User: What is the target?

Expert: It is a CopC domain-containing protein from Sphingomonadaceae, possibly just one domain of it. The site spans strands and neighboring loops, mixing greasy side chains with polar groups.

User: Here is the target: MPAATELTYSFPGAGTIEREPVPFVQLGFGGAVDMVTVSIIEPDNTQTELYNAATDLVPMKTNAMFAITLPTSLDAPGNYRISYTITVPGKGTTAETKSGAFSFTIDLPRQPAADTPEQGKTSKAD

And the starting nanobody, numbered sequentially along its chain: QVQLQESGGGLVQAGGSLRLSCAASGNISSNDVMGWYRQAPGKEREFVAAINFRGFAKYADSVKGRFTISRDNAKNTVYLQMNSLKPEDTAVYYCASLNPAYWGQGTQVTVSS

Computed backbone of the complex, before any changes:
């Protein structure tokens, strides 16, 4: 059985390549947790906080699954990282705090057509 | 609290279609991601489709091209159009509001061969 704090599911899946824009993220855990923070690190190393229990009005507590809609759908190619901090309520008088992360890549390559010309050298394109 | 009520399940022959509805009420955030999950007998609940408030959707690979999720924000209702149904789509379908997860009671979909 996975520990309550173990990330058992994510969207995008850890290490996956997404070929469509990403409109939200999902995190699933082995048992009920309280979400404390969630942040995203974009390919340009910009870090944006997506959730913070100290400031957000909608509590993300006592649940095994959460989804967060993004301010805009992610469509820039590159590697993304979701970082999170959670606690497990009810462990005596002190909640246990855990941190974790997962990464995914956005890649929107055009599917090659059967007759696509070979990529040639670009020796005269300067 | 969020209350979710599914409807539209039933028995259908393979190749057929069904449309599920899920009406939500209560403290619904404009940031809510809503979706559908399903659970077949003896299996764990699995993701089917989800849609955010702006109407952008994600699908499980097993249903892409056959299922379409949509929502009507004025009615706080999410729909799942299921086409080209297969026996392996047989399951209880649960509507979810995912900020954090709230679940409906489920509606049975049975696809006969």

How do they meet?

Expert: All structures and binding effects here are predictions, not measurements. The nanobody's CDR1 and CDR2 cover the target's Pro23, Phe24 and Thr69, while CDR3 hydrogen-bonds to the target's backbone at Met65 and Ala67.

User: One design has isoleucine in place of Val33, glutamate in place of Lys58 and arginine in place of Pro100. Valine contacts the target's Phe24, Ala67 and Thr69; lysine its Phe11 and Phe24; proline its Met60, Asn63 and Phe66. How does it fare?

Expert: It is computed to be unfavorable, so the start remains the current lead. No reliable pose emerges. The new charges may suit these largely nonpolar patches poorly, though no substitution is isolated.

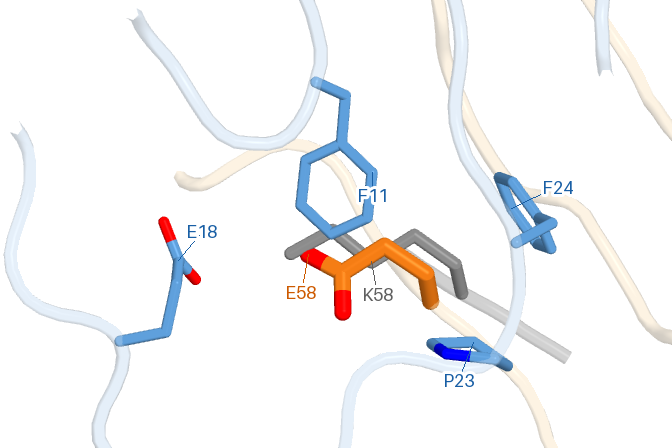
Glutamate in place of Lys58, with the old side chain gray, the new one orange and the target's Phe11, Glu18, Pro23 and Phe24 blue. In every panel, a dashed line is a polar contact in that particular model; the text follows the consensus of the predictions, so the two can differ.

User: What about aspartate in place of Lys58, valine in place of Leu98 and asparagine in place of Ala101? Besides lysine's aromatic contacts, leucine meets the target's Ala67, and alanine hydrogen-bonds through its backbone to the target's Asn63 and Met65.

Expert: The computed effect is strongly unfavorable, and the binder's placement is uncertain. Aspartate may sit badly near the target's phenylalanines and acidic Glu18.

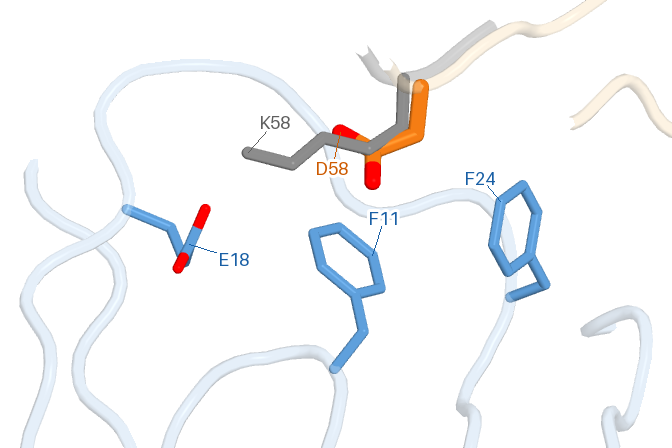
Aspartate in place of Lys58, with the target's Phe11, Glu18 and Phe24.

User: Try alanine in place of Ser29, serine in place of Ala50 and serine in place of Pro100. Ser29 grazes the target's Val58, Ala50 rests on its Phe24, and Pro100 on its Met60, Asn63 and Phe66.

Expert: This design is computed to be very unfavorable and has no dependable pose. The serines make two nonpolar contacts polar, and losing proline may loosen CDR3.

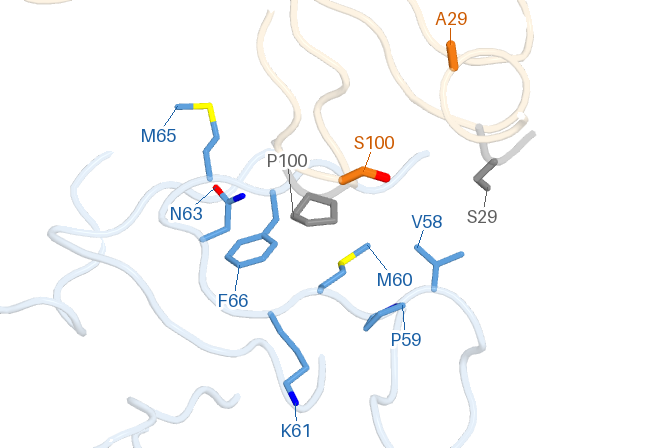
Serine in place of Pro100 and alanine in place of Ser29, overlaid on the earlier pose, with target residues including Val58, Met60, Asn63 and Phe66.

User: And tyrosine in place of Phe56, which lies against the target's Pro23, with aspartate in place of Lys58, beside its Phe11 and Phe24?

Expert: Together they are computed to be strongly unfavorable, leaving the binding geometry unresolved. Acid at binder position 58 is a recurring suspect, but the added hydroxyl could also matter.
:::::
What the exercise asks ▸ How many of the listing's lines include "nonpolar"? State only that number.

Response to the exercise ▸ 2